Sean, ads are bad enough, but does your side bar message have to cover up half of the Comment form window???
Kisses have germs
It's been stated
So kiss me, baby!
I'm vacinated
--Burma Shave
The protagonist's named Cayce? Hmmm.
When I read your piece at the top, I knew that you had read some Gibson. I just intuitively knew that!
Wow, Sean! I went back to read Wimereux, and there are hotel ads! Could you get some German hotel and Gasthaus ads, and some bier ads? I got some Warsteiner kegs that say they are the König unter den bieren; what a slogan! Like unter den linden! You can't beat that with a stiick. Also, try to test drive the Veyron on the autobahn, I'd like to hear what the stereo sounds like at 300kph. Thanx in advance. Grüß
Well, I read it and I didn't get a great feeling from it. It was well-written in its way but frankly, repetitive.
Sure we all have bodies and they are prone to failure, disease, bowel conditions and what-have-you. There's little novel in that.
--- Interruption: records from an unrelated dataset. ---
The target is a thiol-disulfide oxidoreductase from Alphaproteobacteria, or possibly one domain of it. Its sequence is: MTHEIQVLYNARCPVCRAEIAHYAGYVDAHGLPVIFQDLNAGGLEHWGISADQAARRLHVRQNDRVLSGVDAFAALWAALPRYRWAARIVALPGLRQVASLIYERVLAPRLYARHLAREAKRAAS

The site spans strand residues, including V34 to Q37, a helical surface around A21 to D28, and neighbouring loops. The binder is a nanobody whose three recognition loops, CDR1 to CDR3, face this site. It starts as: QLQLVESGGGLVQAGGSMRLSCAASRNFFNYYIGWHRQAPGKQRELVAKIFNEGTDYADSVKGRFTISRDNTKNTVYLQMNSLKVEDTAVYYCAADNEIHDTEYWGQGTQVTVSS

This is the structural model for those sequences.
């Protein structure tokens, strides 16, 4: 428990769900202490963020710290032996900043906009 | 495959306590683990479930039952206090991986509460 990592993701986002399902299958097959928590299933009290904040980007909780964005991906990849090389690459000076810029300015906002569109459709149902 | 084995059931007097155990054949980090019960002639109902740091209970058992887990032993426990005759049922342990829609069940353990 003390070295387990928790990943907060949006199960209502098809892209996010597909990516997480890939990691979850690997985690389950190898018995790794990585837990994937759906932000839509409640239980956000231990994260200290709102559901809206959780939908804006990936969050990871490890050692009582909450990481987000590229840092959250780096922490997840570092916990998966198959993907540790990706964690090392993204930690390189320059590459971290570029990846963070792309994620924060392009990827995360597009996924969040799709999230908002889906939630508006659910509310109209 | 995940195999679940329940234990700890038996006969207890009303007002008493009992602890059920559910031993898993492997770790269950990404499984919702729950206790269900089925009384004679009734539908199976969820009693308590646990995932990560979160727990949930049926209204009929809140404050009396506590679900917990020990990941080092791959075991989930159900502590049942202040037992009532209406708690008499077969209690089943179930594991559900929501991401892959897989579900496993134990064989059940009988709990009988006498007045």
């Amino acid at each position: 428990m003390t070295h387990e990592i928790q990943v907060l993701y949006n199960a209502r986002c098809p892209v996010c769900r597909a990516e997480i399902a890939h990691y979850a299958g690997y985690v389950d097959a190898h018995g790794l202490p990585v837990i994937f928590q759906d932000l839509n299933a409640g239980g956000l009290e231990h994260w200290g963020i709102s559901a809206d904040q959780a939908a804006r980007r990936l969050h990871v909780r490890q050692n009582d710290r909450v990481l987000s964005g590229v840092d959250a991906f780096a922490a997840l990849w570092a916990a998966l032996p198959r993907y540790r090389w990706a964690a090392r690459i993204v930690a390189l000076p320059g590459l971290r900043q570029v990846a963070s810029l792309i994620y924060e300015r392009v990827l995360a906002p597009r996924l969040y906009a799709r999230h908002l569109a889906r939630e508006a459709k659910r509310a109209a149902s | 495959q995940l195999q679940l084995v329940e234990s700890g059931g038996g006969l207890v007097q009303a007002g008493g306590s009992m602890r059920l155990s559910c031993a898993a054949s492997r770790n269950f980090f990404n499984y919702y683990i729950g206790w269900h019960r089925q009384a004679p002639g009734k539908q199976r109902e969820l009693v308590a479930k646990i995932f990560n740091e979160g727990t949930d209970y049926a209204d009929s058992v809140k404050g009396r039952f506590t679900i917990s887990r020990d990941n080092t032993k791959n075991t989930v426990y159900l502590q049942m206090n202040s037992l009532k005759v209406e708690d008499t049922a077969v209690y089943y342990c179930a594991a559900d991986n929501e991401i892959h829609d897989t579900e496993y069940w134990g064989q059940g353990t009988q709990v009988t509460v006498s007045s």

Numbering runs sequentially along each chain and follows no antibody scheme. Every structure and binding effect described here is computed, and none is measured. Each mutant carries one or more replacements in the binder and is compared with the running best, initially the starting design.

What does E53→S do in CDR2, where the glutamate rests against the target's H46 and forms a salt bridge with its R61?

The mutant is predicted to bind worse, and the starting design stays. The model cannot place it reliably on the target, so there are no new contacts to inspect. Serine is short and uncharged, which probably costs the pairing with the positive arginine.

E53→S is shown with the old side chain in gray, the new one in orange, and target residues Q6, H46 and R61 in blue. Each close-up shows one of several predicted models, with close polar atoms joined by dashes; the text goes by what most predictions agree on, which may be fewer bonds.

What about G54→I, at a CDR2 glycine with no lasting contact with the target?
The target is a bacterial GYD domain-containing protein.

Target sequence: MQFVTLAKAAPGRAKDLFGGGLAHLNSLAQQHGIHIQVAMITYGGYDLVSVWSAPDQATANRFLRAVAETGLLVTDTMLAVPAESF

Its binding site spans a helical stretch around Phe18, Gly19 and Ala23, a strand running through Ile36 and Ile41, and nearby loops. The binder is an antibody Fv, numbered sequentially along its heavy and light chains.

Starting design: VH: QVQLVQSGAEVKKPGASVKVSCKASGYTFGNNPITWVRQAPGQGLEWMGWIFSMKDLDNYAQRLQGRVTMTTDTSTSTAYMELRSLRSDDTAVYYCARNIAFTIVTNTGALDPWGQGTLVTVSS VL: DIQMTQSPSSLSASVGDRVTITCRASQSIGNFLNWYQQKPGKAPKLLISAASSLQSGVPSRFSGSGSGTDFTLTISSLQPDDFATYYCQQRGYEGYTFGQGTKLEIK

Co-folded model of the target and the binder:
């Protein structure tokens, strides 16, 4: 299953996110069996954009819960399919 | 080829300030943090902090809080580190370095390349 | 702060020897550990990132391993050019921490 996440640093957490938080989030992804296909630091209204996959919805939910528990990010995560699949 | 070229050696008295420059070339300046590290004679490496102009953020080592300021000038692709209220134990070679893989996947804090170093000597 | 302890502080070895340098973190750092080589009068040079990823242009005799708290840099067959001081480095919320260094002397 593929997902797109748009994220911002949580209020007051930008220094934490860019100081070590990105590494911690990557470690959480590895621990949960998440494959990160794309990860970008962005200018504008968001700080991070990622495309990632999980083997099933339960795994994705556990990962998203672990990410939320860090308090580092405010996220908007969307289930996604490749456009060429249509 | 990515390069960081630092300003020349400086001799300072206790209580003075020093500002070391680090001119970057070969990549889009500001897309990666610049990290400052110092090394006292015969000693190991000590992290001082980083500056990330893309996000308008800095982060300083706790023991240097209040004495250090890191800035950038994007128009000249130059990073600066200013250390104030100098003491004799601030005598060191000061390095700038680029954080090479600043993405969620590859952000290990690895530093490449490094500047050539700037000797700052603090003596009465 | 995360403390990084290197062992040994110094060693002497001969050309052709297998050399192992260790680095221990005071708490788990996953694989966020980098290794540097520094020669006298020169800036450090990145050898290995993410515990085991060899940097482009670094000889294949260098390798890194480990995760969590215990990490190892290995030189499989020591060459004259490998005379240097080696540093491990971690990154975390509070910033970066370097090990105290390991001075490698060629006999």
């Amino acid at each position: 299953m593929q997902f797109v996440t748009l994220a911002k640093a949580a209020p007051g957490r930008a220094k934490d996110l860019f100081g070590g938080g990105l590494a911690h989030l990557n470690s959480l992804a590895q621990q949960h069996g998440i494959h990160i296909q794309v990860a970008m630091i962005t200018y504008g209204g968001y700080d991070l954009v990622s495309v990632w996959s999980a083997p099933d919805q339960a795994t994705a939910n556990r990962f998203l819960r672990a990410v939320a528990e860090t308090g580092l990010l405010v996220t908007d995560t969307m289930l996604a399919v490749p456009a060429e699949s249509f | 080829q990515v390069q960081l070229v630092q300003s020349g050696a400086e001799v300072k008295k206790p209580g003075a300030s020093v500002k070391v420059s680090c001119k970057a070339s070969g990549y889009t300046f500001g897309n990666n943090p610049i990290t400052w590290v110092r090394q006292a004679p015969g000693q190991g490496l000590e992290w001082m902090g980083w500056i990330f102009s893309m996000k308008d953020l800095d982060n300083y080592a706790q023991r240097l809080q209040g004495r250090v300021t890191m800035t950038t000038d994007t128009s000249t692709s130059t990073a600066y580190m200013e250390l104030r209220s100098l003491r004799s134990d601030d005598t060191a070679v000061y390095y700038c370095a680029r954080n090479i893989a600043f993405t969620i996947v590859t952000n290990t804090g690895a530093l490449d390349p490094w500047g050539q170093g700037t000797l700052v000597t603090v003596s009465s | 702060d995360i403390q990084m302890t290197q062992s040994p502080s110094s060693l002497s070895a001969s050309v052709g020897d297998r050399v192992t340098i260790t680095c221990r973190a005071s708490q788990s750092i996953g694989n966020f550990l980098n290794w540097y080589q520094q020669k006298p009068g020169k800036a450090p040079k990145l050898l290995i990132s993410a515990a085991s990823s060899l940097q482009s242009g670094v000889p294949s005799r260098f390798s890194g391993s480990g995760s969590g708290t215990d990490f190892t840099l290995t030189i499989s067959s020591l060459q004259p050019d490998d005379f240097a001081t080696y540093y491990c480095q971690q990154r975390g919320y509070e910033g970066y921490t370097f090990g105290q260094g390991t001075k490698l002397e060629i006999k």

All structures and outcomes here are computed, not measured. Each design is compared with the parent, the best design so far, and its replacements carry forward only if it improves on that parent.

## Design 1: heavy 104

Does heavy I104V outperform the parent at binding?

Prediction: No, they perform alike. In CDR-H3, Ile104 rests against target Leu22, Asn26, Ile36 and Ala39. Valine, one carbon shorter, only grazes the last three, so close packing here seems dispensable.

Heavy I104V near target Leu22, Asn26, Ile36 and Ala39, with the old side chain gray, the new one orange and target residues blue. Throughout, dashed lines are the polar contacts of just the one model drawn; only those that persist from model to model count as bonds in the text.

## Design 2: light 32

It was singluar in scope and ambition, and it achieved that ambition, within 2-3 paragraphs. I want more.
I think you can write and describe well. The minute detail. There was some french bloke who did that really well too. But expand your horizons. You have quite an active imagination.
It's raining here, the wet season may have come early.
Hadn't realized the news box (and potentially ads) were covering up the comment entry box.
Will fix that when I get home tonight.